I have to admit that the little centerpiece is quite charming. But I mean it's a rooster...
But through all the teasing from my brothers and me, my wise mother just smiles and says, "It's not the thing, it's what it means."
I'm the girl who saves every ticket stub, receipts from fun meals, notes from the 6th grade clique, and I forcefully believe in the importance of signing yearbooks. So it would only be hypocritical of me to knock clinging on to an object for its sentimental value.
When my mom was in Paris, I tried my best to show her a combination of my "regular" spots and new sites. I took her to get falafel from the Marais and eat it in the Place des Vosges- a routine well-known by any and every American student in Paris.
During this meal I realized a harsh reality: The falafel from the Marais isn't that good. (I'm not even going to pretend to be humble on this topic. The best falafel I had was in Damascus from a stand outside my uncle's apartment. Yeah. I said it.) But why I love L'As du Falafel so much is because it reminds me of our first tasting after a less-than-enthusiastic tour of Musee Carnavalet or stopping for the sandwich in between class and thrifting through Paris' best.
On that same note, Shakespeare and Co. might not be the most extensive bookstore in Paris. Regardless, I find myself constantly praising it because it brings me back to my favorite day when I walked across the city at the height of spring and ended up bumping into two of my best friends from the program after browsing the books.

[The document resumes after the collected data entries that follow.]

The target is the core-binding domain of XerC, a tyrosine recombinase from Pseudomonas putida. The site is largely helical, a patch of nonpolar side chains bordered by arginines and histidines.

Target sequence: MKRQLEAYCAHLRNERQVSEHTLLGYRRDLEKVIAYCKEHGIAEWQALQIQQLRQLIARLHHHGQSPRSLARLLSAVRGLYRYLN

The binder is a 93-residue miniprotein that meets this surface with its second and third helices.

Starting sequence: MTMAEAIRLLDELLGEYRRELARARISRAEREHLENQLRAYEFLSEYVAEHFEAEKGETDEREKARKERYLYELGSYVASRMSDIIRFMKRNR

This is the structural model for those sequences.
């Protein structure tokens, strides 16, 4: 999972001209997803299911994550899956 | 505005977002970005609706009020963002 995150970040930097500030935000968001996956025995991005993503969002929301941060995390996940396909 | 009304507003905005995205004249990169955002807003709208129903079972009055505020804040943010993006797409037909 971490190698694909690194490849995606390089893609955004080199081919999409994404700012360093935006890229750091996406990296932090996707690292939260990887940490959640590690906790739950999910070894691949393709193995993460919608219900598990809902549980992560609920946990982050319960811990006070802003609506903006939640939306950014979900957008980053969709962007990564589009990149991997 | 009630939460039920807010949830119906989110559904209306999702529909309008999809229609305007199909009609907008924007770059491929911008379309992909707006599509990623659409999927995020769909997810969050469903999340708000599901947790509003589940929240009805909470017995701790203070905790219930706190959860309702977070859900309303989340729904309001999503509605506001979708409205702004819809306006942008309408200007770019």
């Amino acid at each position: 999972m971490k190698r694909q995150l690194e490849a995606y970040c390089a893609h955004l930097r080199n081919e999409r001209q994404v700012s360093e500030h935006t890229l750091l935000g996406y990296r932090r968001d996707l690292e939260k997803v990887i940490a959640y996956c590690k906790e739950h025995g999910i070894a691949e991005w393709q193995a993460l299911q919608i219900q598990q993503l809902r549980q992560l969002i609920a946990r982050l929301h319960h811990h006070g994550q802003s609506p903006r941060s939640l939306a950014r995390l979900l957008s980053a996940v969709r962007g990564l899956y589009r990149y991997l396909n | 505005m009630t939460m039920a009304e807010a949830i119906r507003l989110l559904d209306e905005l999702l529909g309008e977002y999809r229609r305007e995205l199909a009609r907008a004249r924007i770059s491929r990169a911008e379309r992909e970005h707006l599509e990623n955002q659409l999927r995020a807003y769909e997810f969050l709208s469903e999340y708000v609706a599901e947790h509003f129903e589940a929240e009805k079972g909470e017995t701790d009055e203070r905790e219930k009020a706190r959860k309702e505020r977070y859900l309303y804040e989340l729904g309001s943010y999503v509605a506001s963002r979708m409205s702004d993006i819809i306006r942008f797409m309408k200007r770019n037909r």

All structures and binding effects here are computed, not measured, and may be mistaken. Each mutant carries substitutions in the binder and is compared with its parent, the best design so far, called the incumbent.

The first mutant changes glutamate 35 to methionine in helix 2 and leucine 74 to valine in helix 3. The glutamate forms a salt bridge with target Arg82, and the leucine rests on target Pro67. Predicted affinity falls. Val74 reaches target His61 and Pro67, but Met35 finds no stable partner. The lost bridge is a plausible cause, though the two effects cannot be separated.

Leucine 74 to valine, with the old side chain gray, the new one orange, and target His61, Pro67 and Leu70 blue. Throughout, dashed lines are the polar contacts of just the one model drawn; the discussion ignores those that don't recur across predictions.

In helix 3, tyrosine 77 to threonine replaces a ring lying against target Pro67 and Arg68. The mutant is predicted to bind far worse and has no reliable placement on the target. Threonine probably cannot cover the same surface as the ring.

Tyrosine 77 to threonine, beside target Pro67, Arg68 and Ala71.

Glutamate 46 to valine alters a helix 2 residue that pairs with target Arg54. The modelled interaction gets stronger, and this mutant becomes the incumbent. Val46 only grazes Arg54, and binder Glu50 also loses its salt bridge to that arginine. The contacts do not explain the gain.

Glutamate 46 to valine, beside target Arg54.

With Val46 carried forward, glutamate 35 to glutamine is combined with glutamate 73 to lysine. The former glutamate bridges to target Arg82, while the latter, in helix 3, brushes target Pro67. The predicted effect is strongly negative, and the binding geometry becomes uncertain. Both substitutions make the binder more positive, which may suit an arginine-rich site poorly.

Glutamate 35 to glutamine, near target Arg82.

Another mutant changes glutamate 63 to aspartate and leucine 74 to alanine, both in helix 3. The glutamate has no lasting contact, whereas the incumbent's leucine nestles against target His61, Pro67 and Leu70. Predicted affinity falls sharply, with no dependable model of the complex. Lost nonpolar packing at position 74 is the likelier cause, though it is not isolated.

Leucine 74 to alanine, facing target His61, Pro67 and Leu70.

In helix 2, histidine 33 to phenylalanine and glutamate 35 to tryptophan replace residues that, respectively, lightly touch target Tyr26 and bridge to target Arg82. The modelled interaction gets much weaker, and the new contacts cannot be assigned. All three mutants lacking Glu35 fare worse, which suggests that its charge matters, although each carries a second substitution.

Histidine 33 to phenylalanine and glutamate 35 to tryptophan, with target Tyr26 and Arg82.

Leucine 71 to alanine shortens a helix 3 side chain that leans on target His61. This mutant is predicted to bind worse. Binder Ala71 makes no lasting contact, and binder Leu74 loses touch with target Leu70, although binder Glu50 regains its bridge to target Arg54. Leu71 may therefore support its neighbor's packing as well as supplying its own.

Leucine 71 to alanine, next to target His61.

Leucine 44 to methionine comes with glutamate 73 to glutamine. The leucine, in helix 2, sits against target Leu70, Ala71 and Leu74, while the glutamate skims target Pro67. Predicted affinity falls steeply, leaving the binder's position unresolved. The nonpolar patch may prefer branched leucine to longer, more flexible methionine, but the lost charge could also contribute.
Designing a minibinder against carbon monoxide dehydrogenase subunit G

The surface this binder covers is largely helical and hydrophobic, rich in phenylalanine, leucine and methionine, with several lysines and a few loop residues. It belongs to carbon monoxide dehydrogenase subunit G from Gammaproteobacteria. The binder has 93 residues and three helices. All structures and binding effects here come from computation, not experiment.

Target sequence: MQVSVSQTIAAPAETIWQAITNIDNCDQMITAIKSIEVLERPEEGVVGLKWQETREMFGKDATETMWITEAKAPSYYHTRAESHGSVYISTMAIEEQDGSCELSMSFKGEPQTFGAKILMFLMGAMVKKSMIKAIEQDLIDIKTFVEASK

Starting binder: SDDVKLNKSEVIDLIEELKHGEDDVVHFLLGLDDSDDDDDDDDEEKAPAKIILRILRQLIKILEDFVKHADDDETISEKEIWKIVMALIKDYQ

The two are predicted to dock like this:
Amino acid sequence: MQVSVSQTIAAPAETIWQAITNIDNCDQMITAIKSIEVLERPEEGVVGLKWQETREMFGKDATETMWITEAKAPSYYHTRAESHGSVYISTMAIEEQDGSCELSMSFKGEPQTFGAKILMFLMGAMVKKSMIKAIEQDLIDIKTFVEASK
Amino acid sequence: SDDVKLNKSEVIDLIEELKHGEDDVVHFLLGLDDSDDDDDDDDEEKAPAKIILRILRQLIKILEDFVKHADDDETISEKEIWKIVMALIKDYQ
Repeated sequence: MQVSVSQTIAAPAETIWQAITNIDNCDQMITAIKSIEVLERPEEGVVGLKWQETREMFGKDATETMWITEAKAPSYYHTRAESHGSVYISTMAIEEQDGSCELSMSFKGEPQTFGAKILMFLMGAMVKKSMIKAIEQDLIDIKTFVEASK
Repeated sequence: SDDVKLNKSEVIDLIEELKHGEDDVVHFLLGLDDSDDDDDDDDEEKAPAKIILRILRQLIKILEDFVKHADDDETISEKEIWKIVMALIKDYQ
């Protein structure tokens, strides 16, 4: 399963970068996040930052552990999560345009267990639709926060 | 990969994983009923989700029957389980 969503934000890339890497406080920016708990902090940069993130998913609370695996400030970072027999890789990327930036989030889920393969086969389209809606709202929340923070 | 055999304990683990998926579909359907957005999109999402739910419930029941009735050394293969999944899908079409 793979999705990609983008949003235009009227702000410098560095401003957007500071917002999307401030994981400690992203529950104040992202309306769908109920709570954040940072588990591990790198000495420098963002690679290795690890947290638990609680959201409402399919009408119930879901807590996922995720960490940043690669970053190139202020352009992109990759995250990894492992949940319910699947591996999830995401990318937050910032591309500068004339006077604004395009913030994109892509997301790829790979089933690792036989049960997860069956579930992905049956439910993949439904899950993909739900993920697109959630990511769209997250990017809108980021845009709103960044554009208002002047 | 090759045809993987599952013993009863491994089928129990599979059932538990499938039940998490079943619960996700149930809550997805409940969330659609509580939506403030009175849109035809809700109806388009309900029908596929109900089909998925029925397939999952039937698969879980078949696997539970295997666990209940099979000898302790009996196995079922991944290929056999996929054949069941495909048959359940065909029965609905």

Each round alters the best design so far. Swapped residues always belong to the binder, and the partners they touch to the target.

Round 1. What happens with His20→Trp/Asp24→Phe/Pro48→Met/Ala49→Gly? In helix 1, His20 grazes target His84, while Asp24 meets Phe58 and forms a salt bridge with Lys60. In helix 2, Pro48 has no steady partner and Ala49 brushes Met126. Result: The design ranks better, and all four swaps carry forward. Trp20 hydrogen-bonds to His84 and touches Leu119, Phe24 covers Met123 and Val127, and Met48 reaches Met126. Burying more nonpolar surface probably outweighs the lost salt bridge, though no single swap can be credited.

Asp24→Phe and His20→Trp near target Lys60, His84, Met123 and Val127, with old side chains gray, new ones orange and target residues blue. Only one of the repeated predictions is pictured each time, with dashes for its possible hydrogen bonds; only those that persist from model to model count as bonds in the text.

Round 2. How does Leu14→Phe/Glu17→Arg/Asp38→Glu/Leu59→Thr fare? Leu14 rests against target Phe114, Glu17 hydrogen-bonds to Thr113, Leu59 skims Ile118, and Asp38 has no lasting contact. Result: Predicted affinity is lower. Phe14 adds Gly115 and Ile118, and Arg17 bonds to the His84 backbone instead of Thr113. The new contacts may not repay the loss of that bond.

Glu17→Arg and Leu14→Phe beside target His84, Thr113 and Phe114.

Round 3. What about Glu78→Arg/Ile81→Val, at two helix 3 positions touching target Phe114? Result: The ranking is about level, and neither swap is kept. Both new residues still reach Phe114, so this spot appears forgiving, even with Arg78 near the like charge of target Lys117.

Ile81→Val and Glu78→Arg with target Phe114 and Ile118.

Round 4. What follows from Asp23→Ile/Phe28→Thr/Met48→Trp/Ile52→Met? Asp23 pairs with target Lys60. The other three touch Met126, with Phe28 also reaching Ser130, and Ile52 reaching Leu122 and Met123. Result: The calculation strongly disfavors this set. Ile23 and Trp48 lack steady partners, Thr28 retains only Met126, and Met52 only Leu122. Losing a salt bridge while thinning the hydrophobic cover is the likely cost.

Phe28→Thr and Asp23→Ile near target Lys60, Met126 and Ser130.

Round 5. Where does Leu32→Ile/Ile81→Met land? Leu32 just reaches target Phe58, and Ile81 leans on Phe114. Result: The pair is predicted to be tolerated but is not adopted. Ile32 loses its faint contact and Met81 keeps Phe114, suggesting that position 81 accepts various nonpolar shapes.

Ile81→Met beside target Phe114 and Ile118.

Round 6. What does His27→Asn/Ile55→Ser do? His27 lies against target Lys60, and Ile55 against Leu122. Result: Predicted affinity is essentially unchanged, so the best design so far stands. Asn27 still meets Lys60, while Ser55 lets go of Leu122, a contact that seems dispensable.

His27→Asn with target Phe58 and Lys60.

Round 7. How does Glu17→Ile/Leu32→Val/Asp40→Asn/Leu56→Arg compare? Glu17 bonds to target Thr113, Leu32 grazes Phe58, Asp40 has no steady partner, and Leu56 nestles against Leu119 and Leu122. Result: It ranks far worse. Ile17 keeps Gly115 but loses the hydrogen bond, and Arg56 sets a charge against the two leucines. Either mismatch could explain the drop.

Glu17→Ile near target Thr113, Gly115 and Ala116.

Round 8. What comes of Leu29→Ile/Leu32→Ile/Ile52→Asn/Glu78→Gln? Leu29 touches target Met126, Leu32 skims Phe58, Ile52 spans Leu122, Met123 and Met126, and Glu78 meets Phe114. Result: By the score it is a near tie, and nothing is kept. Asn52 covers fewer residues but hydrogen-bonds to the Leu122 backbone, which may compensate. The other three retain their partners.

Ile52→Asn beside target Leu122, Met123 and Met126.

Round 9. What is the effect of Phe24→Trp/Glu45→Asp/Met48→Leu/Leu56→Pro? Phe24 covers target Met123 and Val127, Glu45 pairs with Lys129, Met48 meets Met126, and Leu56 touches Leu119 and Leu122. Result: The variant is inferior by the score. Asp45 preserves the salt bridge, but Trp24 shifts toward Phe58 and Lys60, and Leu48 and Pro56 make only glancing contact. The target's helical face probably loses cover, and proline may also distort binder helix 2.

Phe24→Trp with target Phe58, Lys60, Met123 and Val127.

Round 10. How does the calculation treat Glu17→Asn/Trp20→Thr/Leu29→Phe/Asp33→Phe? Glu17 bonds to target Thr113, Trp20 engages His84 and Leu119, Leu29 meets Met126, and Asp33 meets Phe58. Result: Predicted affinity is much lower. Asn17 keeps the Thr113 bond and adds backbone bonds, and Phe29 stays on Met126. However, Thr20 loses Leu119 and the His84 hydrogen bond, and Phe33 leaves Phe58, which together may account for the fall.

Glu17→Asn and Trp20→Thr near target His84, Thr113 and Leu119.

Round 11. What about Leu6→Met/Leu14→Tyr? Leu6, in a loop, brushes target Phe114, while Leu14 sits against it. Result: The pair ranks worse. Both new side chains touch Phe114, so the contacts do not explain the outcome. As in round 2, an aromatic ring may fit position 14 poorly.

The Arc de Triomphe was the last stop on my walk home and the Seine became our hangout when every other option was out of our Euro-range. I couldn't tell you the name of the opera I saw, but I remember in full detail sitting on the steps with the classiest Parisians (if classy = homeless) after the show.
I do miss Paris, but in reality I know if I were to go back tomorrow it wouldn't be the same city to me. I understand that the city can still run without Jenna Hindi (I mean it's probably way boring but whatev) but my semester is over. And I'm okay with that.
After three weeks of seeing my friends and family in non-Skype land and listening to trashy Chicago stations in the car and using dollar bills and telling jokes to waiters (just cuz I can) and being lazy by the pool, I can't help but be excited to be home.